* **Exercise objective**
Out of the data below, copy every line with the string "weakly".

START Record extracts

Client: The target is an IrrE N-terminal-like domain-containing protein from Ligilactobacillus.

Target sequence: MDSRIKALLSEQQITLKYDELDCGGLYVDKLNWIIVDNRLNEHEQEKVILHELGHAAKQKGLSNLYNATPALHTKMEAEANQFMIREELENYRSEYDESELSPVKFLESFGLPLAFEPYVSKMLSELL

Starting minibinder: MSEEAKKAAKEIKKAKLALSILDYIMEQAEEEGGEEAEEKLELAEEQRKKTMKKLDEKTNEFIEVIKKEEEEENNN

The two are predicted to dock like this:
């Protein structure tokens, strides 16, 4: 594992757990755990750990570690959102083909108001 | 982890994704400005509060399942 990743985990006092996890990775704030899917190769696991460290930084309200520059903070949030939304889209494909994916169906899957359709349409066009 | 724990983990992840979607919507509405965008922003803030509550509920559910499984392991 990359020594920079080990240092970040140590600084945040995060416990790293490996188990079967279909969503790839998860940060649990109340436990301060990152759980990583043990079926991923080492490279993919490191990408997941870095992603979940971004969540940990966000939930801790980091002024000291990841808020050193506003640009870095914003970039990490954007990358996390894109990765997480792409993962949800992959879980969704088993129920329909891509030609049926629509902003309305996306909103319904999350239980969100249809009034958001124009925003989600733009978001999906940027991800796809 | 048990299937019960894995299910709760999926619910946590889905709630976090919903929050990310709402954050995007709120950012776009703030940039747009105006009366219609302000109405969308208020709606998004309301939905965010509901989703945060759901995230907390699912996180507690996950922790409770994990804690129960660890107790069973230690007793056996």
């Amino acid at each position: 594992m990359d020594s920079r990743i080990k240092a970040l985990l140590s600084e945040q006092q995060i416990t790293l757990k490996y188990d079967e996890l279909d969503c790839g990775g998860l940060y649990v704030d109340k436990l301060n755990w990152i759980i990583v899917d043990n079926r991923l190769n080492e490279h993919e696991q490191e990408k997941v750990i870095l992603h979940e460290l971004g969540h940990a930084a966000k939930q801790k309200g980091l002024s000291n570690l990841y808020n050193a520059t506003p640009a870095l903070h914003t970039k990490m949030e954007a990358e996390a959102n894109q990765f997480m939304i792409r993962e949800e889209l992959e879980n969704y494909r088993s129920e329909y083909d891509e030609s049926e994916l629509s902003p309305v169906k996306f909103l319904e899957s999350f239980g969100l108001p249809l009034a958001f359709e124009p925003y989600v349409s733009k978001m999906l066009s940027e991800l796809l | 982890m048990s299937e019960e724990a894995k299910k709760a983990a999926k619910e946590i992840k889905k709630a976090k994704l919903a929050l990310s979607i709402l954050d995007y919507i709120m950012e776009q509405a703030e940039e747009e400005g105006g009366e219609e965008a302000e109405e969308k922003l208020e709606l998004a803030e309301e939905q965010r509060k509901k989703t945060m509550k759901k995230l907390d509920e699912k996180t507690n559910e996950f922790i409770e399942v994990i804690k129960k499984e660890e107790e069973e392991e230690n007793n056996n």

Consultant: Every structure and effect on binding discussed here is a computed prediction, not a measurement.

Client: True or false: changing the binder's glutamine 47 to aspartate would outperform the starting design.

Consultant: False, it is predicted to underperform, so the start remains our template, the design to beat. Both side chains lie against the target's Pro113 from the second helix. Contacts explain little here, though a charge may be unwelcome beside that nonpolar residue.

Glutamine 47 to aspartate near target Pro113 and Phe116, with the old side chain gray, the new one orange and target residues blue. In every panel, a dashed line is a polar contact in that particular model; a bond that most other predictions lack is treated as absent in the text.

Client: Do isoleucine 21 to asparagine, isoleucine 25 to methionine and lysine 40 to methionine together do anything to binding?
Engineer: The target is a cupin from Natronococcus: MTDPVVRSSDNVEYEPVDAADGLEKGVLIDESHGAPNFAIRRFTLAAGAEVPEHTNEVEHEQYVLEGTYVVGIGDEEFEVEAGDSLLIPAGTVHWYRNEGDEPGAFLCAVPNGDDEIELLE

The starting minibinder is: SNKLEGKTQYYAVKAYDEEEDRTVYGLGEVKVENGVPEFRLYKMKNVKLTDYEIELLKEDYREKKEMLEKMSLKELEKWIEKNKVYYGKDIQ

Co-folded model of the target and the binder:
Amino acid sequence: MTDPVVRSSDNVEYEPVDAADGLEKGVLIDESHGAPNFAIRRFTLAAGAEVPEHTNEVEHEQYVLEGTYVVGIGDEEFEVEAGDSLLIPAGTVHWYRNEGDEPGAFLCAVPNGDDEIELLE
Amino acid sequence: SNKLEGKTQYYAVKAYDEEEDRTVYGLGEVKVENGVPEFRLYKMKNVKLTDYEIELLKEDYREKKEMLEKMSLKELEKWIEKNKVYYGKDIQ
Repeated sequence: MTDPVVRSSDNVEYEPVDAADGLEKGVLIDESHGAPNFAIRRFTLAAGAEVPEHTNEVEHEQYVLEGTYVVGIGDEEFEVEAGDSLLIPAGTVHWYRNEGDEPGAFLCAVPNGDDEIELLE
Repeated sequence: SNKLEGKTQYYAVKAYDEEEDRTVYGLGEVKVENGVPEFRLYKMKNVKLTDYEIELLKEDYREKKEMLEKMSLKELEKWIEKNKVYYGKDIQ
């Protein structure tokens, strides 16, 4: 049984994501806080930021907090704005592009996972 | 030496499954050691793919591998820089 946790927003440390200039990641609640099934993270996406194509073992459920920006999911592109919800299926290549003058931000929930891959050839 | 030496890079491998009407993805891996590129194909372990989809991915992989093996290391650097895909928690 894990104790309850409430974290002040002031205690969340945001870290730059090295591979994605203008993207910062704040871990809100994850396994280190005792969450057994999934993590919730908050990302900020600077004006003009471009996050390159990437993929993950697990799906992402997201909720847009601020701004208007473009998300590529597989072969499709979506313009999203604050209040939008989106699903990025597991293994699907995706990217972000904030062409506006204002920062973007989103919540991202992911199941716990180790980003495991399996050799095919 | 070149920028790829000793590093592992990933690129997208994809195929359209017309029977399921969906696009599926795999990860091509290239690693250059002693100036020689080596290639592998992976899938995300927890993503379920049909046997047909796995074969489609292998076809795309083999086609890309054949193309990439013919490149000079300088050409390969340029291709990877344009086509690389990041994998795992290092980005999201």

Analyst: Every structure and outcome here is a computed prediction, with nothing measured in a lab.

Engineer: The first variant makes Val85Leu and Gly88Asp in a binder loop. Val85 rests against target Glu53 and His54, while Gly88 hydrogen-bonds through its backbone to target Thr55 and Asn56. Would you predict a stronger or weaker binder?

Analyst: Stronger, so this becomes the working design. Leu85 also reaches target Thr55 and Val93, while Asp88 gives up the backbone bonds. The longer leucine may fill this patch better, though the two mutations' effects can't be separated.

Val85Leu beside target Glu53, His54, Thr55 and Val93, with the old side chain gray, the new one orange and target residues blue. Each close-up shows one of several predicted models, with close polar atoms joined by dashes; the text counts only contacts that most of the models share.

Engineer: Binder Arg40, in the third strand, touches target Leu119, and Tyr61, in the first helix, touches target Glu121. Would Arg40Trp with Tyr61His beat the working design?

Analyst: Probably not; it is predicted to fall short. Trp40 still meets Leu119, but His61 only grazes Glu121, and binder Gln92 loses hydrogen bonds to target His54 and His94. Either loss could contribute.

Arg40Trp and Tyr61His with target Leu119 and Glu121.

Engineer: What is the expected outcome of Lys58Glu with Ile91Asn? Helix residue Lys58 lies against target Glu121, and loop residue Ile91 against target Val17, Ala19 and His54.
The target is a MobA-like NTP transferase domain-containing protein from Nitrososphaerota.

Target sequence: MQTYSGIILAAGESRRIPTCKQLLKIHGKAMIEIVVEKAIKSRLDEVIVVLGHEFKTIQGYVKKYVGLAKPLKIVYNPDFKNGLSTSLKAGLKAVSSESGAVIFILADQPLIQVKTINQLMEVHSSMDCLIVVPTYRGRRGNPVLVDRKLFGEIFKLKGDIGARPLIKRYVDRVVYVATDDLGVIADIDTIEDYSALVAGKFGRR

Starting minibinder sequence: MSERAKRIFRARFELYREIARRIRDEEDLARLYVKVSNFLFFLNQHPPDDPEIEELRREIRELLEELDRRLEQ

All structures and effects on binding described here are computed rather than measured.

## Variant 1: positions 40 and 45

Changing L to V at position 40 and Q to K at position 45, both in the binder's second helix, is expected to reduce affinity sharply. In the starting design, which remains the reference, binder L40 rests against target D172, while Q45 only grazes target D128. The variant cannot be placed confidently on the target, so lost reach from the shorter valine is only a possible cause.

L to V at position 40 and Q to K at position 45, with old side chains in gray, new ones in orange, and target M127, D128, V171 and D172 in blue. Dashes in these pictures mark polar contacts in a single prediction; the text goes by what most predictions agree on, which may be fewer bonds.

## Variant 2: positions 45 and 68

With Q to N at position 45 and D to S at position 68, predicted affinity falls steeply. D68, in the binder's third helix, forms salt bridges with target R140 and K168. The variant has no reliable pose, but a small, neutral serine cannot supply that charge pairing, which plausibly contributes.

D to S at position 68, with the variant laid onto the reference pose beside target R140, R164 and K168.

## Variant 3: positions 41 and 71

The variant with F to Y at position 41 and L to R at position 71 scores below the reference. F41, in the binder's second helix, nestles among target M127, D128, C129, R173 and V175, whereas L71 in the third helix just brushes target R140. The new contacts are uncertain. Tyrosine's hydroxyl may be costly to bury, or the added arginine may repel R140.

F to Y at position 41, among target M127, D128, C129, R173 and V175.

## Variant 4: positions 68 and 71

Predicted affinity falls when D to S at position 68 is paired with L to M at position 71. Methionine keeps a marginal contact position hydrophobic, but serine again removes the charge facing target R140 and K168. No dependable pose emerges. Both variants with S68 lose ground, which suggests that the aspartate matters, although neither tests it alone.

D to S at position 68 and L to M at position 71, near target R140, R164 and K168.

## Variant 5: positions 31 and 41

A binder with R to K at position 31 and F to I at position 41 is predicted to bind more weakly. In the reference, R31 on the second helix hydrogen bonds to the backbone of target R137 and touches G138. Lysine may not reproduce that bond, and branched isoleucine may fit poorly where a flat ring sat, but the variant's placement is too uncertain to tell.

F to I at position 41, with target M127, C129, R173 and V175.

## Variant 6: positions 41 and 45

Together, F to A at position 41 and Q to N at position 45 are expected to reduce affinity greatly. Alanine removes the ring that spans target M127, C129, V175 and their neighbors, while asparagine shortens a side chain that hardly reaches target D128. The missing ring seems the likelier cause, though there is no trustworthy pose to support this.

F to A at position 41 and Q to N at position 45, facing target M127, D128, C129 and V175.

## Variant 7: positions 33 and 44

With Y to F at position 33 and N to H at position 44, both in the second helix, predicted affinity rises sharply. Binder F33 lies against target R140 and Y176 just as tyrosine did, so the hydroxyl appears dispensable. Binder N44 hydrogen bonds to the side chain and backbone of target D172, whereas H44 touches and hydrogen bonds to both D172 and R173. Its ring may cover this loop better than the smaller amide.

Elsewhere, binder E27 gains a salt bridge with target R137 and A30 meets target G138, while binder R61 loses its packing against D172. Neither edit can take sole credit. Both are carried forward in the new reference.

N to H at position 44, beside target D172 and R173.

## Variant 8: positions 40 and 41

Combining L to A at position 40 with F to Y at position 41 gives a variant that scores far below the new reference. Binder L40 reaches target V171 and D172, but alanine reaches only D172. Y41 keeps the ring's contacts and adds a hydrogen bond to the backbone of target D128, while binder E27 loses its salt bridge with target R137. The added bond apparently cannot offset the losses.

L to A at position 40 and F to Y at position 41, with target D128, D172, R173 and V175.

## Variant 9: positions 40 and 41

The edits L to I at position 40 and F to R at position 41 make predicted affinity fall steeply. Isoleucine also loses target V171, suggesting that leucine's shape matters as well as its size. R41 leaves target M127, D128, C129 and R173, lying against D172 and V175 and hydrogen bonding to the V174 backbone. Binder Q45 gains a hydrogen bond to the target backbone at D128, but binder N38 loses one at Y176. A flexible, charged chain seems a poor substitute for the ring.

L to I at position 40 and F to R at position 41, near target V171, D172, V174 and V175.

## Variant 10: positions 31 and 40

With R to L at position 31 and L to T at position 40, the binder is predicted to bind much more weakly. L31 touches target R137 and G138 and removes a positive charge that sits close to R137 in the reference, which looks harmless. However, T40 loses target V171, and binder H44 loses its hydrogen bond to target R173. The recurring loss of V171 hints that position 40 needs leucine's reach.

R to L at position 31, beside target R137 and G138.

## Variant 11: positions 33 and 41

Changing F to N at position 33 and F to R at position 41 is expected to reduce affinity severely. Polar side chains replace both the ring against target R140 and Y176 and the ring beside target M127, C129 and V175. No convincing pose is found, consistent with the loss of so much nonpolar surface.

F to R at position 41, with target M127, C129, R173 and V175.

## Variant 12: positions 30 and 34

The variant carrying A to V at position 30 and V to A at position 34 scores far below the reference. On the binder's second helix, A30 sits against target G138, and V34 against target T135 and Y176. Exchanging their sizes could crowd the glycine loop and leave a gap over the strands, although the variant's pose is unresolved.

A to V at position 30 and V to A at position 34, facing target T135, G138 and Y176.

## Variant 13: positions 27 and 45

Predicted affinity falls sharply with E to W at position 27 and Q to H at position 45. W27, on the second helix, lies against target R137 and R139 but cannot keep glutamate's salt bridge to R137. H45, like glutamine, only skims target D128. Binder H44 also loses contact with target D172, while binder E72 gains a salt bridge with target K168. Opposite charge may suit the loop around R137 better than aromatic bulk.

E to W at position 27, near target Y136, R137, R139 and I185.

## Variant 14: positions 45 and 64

END Record extracts

* **Written reply**
A binder with R to K at position 31 and F to I at position 41 is predicted to bind more weakly. In the reference, R31 on the second helix hydrogen bonds to the backbone of target R137 and touches G138. Lysine may not reproduce that bond, and branched isoleucine may fit poorly where a flat ring sat, but the variant's placement is too uncertain to tell.
With R to L at position 31 and L to T at position 40, the binder is predicted to bind much more weakly. L31 touches target R137 and G138 and removes a positive charge that sits close to R137 in the reference, which looks harmless. However, T40 loses target V171, and binder H44 loses its hydrogen bond to target R173. The recurring loss of V171 hints that position 40 needs leucine's reach.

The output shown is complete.